======== DATASET ENTRIES ========
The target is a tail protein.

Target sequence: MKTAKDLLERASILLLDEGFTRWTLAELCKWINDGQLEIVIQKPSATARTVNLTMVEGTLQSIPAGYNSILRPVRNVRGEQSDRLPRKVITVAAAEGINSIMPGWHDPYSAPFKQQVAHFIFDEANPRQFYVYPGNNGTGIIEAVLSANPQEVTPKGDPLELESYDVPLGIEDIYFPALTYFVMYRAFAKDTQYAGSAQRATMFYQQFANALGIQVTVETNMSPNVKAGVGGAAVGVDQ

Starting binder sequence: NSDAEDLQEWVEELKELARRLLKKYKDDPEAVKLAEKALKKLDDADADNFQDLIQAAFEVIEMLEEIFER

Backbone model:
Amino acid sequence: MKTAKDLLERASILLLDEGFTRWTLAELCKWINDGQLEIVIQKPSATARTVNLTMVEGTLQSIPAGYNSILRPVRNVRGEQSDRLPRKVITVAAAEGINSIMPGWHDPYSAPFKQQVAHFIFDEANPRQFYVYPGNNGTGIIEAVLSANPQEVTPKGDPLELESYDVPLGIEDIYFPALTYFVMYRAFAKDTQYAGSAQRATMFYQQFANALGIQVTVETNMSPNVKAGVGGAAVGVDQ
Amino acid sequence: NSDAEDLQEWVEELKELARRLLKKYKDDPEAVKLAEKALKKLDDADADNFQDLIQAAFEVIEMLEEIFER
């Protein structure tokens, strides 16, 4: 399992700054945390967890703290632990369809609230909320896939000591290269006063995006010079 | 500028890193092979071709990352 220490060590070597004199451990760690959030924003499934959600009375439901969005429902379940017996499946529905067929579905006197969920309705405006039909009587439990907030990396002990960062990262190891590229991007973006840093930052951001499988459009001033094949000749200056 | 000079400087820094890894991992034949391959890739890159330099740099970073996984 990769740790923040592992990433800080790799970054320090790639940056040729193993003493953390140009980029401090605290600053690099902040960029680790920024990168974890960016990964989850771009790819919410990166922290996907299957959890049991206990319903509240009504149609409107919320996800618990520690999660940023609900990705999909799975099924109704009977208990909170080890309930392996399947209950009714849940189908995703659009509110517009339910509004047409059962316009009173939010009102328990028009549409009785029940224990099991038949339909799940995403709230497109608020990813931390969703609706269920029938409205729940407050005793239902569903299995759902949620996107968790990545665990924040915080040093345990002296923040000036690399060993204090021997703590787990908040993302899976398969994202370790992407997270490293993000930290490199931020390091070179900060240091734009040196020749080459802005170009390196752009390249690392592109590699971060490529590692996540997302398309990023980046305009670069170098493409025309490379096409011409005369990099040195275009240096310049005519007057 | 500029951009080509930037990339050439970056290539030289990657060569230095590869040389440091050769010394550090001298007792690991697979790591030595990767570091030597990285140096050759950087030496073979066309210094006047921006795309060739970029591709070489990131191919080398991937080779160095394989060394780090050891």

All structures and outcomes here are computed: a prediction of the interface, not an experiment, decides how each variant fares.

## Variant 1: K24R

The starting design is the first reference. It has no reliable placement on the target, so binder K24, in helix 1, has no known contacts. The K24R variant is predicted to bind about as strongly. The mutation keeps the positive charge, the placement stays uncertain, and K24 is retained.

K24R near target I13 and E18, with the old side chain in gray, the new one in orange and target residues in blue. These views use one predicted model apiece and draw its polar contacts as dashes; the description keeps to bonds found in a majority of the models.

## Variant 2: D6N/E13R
========
◆ YOUR ASSIGNMENT:
Look through the data above for the string "model" and copy every line where it appears.

◆ ANSWER TO THE EXERCISE:
Backbone model:
K24R near target I13 and E18, with the old side chain in gray, the new one in orange and target residues in blue. These views use one predicted model apiece and draw its polar contacts as dashes; the description keeps to bonds found in a majority of the models.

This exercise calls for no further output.